Computational Engineering - learning outcomes
A candidate with a Master degree in Computational Engineering at UiS will have the following overall learning outcomes defined in terms of knowledge, skills and general competence:
K1: Has advanced knowledge in the field of uncertainty quantification and modeling for decision support. This means that the candidate has the ability to develop mathematical models that account for uncertainties contained in incomplete data and information and provide the basis for improved understanding and interpretation of data as well as for decision support.
K2: Advanced knowledge of effective methods for designing, developing and testing models.
K3: Advanced knowledge in the use of algorithms and computational thinking to solve discrete and continuous problems.
K4: Understand the limitations introduced by representing a complex system with a model.
K5: Understand the constraints associated with the chosen solution method, including approximation errors and constraints linked to the selection of specific algorithms or numerical methods.
K6: Understand the importance of quantifying relevant and material uncertainties to generate insight and informed decisions.

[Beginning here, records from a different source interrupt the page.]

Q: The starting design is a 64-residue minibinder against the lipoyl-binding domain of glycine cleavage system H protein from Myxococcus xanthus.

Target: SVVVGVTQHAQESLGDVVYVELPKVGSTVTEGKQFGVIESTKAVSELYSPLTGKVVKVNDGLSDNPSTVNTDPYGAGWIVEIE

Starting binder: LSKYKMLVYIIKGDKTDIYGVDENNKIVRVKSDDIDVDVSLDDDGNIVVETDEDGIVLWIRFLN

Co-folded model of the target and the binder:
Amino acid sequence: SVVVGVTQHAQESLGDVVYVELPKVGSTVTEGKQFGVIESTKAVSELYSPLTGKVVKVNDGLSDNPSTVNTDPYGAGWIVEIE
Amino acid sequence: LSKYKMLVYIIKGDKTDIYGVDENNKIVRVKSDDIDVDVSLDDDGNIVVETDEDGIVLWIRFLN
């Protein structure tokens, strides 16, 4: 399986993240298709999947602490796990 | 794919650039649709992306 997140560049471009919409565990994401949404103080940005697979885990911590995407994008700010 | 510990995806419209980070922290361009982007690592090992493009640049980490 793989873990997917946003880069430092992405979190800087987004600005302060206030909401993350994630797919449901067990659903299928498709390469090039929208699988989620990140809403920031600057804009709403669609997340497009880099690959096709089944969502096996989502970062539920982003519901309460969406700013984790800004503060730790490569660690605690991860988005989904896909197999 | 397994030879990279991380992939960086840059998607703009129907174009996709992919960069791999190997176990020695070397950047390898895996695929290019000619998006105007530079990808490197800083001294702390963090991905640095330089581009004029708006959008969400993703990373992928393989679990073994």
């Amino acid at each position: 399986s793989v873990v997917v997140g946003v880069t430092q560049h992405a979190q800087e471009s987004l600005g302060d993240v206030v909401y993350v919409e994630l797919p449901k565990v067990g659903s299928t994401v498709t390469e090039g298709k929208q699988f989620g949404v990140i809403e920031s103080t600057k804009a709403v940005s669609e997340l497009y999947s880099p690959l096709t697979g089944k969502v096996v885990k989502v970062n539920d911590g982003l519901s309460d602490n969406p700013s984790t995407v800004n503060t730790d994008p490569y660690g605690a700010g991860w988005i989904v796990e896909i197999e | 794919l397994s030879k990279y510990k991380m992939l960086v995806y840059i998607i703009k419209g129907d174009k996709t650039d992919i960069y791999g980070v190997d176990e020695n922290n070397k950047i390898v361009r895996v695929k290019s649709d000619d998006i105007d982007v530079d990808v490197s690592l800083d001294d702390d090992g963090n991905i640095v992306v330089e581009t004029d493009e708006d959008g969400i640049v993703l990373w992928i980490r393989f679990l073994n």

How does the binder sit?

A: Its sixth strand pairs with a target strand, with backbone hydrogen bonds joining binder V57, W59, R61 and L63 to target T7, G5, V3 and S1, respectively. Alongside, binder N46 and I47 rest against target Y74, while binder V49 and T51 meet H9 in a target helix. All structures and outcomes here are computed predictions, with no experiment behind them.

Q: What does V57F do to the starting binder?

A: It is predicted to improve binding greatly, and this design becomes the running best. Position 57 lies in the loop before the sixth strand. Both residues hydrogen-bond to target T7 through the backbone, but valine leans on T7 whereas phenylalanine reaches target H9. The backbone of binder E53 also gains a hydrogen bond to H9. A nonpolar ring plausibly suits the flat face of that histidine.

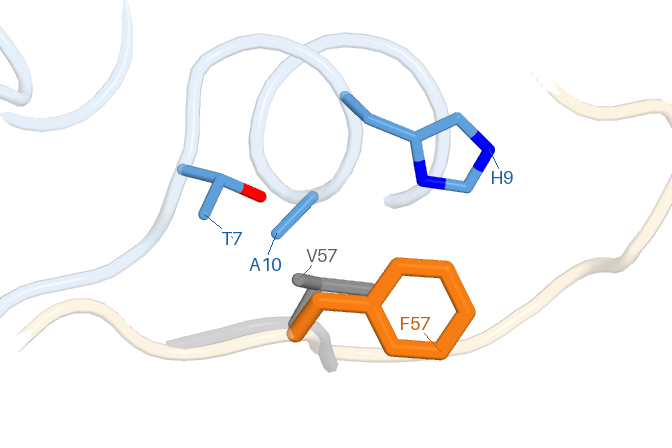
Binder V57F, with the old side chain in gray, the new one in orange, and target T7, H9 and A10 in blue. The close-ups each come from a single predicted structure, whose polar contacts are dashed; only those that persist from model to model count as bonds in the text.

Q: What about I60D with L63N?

K7: Deep understanding of the significance and consequences imbedded in the well-known quote: “All models are wrong, but some models are useful” (George Box, 1978).
S1: Analyze and act critically to different sources of information and apply them to structure and formulate professional and scientific reasoning according to modeling, uncertainty quantification, simulation, optimization and decision support.
S2: Detailed knowledge and experience of programming in at least one high level programming language.
S3: Determine model parameters using data and expert knowledge.
S4: Be able to find the right balance between a model's usefulness (how credible is the understanding generated by the model) and manageability (any analysis must be completed within given time and resource constraints).
S5: Develop custom modeling programmes for specific decision- or optimization situations.
S6: Model systems and develop new instruments and applications for gathering relevant data, analysis and management in accordance with established engineering principles.
S7: Evaluate instruments and applications to quantify the value of information and to optimize the data gathering, analysis and management.
S8: Perform sensitivity analysis of model parameters to generate additional insights and understanding.
G1: Develop hypotheses and suggest systematic ways to test these using mathematical models.
G2: Communicate in a professional way about scientific problems, decisions, results of data, uncertainty, and modeling analysis - both to specialists and to the general public.
G3: Utilize the generic nature that lies in the use of mathematical formulations to actively seek to transfer knowledge between different applications.
G4: Utilize the mathematical formulation to gain insight into the core of the problem that is uncover the most basic mechanisms that govern the process being studied.
G5: Insight into “The Art and Science of Mathematical Modeling”.